Work to complete:
Every line of the entries below from the one containing "The target is an" to the one containing "Co-folded model of", both ends included, must be written out exactly. No other line belongs in the answer.

Dataset:
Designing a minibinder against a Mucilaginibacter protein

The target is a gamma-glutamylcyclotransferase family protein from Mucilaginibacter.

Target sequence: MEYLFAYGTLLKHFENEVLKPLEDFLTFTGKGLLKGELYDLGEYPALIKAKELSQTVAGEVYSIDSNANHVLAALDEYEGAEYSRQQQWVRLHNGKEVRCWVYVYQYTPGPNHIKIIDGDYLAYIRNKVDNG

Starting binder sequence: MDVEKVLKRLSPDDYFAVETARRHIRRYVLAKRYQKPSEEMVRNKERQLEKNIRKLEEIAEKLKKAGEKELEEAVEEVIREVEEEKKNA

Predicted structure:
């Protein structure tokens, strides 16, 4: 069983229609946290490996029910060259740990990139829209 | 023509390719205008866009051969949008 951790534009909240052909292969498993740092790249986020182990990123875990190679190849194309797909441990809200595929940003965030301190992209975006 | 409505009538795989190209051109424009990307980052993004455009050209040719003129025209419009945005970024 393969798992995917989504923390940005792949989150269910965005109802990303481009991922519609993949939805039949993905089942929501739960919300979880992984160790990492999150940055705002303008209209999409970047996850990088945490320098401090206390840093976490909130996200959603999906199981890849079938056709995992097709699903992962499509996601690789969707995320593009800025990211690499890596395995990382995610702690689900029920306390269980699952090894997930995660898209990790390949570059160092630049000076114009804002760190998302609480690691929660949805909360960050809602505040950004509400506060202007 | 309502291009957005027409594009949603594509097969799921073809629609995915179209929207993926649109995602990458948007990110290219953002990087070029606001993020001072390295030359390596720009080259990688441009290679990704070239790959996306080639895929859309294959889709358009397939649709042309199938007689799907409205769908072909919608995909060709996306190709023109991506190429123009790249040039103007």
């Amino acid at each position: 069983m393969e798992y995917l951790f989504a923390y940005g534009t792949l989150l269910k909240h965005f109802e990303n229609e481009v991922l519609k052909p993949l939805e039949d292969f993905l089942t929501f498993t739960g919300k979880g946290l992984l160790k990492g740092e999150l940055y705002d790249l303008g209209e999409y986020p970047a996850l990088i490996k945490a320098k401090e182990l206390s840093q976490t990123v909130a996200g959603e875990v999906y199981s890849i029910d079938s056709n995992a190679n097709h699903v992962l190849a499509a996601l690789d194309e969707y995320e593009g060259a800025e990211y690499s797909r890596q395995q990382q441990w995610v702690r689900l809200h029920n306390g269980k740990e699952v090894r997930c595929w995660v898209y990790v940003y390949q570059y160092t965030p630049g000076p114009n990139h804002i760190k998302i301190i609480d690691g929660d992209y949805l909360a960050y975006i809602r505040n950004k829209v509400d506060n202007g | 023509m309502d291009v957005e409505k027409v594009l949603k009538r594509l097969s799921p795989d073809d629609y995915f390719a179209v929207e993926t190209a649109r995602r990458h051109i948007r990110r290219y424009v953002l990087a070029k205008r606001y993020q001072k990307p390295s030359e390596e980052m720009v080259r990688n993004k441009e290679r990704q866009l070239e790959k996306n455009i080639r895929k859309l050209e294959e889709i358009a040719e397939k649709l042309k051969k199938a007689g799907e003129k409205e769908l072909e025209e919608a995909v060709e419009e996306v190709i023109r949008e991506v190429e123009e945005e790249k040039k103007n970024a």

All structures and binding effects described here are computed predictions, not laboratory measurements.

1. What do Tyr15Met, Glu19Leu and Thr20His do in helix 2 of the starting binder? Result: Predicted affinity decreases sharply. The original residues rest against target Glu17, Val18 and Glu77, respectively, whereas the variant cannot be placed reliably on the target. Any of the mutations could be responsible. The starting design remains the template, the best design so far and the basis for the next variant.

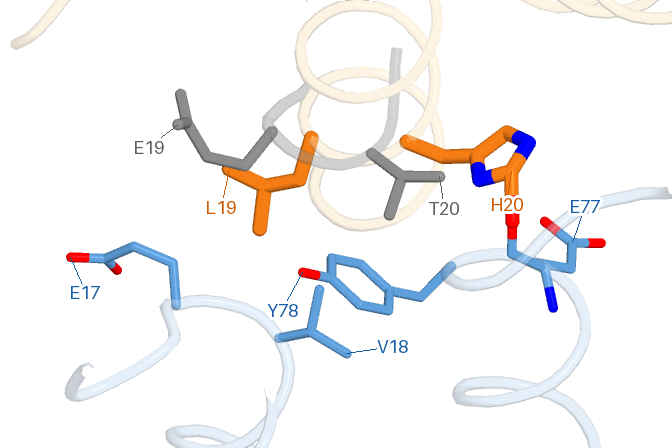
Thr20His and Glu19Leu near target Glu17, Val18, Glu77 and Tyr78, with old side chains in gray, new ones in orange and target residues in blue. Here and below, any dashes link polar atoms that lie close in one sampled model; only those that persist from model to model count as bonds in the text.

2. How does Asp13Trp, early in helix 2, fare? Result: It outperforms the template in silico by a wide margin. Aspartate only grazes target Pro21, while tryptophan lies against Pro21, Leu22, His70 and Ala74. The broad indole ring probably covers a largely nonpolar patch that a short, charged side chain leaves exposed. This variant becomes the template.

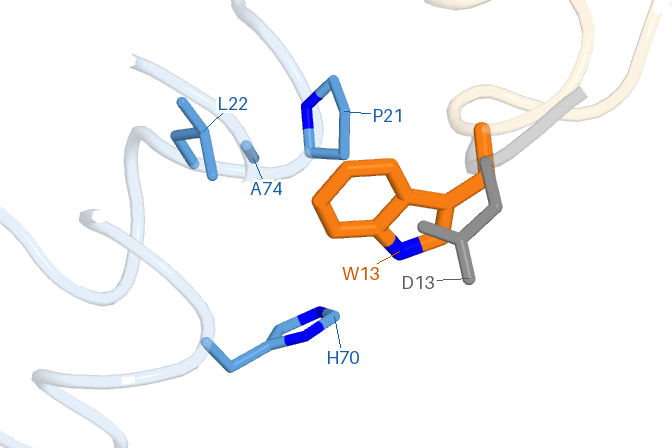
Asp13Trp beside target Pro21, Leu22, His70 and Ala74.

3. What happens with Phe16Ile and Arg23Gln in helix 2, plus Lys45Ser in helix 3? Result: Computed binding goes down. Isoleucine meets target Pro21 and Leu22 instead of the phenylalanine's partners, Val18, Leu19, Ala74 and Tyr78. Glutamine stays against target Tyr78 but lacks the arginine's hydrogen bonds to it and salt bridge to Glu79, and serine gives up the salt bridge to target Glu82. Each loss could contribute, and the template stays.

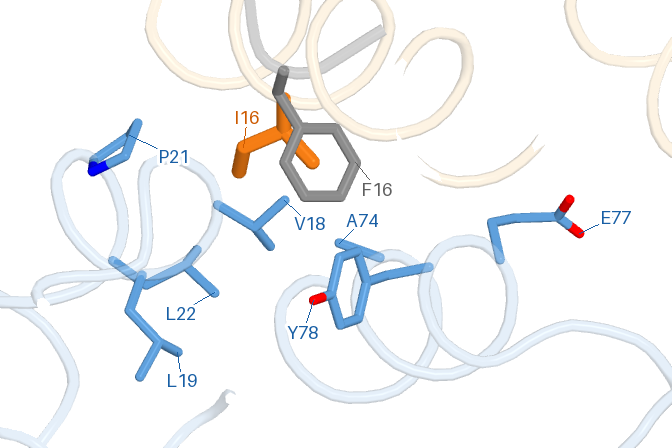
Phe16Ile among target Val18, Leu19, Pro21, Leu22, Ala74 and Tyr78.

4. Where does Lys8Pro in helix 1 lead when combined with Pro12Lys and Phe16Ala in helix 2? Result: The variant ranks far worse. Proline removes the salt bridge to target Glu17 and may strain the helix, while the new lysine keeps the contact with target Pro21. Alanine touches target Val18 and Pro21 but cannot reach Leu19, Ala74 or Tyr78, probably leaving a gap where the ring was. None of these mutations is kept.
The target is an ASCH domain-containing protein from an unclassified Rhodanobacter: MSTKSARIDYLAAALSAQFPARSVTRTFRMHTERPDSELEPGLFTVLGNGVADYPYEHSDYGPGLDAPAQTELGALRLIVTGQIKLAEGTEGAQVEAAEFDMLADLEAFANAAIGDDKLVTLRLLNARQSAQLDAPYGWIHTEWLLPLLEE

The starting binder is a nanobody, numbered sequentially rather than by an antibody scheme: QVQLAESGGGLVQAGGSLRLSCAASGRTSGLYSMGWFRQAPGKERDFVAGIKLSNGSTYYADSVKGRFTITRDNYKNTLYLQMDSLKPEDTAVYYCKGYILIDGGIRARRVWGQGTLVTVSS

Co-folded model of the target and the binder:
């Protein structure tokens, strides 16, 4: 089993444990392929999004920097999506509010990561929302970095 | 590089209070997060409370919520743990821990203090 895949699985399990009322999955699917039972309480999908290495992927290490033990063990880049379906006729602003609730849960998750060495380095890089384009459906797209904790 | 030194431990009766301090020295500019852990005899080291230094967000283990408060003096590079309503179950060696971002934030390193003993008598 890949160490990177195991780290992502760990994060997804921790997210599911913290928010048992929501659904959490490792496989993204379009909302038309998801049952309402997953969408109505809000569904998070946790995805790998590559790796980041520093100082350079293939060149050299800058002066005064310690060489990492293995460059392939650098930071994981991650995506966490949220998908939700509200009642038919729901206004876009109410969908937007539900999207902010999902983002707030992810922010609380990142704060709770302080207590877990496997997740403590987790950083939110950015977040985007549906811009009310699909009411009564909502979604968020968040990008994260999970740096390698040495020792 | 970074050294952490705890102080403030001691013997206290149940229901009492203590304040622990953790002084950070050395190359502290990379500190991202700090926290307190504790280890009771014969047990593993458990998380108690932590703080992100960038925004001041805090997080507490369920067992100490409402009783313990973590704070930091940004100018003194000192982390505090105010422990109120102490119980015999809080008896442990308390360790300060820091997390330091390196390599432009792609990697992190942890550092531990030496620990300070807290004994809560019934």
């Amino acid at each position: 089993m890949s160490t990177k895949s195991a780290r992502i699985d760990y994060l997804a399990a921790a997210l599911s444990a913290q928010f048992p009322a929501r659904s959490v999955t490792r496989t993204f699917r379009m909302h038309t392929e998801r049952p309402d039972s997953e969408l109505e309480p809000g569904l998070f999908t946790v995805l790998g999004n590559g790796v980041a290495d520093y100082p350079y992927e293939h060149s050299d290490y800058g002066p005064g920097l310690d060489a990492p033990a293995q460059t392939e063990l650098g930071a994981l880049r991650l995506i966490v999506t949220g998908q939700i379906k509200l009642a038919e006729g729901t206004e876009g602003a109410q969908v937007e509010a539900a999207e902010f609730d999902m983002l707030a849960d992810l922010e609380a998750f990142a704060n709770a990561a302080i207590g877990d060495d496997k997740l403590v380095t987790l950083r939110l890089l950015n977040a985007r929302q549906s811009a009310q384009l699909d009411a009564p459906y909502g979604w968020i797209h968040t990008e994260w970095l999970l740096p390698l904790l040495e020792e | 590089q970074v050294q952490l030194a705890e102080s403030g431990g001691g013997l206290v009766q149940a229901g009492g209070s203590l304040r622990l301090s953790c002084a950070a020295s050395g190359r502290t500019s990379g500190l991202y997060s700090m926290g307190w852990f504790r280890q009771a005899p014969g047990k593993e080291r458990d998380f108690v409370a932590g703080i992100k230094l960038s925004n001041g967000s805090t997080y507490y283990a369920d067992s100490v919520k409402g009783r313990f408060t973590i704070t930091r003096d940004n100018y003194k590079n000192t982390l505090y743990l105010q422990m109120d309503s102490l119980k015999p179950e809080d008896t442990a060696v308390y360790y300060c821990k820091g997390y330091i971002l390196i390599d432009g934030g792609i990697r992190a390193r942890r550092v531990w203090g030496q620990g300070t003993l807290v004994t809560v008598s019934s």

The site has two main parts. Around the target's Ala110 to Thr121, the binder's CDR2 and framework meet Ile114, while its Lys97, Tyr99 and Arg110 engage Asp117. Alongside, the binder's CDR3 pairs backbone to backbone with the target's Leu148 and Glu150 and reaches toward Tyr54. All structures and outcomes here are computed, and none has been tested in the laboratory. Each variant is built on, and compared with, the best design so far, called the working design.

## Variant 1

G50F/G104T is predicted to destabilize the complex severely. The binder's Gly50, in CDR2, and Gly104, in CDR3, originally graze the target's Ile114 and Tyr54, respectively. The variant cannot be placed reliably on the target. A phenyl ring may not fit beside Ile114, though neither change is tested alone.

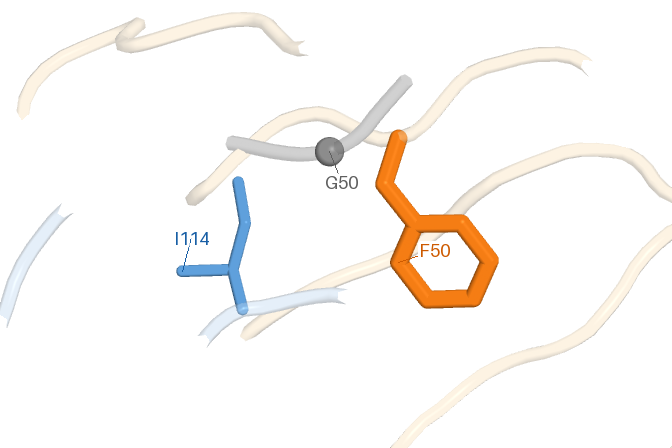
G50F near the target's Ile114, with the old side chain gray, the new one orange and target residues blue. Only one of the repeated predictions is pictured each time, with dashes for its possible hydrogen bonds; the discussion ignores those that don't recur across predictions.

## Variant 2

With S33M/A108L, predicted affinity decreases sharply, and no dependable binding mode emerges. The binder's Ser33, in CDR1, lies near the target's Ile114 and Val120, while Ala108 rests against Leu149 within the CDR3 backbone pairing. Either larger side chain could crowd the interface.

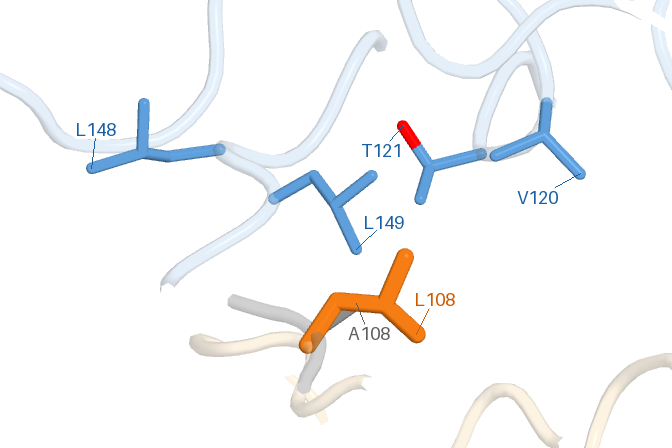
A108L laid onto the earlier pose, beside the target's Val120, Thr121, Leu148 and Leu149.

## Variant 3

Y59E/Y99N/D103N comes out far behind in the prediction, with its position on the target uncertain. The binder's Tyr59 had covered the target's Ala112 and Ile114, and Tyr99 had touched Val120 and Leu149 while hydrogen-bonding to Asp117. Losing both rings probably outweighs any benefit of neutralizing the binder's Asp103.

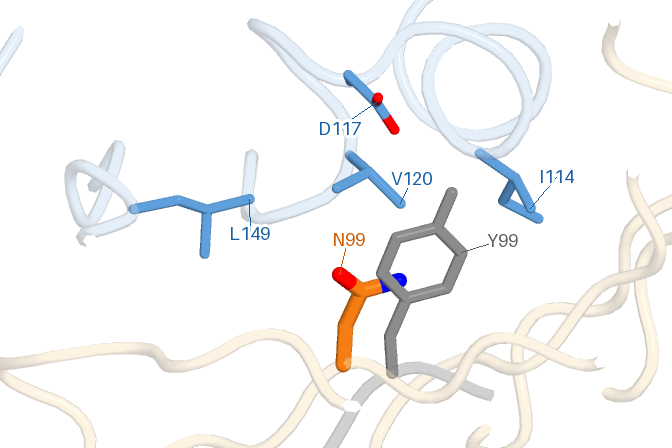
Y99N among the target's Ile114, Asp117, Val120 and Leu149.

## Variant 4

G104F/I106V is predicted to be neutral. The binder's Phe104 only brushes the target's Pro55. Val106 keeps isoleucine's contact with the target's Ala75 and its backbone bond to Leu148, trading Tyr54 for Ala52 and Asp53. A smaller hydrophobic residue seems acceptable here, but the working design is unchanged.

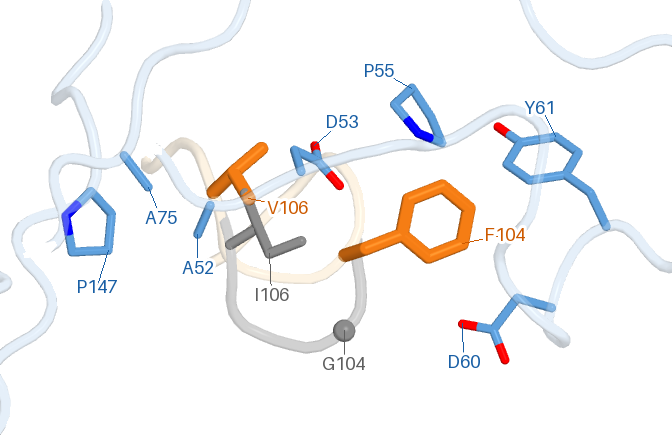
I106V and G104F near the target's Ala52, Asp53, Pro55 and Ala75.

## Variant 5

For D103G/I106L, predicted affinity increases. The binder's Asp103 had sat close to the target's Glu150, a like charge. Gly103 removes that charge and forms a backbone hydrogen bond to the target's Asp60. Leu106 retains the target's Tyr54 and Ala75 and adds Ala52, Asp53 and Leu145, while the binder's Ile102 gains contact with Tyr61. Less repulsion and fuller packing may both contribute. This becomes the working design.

Task response:
The target is an ASCH domain-containing protein from an unclassified Rhodanobacter: MSTKSARIDYLAAALSAQFPARSVTRTFRMHTERPDSELEPGLFTVLGNGVADYPYEHSDYGPGLDAPAQTELGALRLIVTGQIKLAEGTEGAQVEAAEFDMLADLEAFANAAIGDDKLVTLRLLNARQSAQLDAPYGWIHTEWLLPLLEE

The starting binder is a nanobody, numbered sequentially rather than by an antibody scheme: QVQLAESGGGLVQAGGSLRLSCAASGRTSGLYSMGWFRQAPGKERDFVAGIKLSNGSTYYADSVKGRFTITRDNYKNTLYLQMDSLKPEDTAVYYCKGYILIDGGIRARRVWGQGTLVTVSS

Co-folded model of the target and the binder:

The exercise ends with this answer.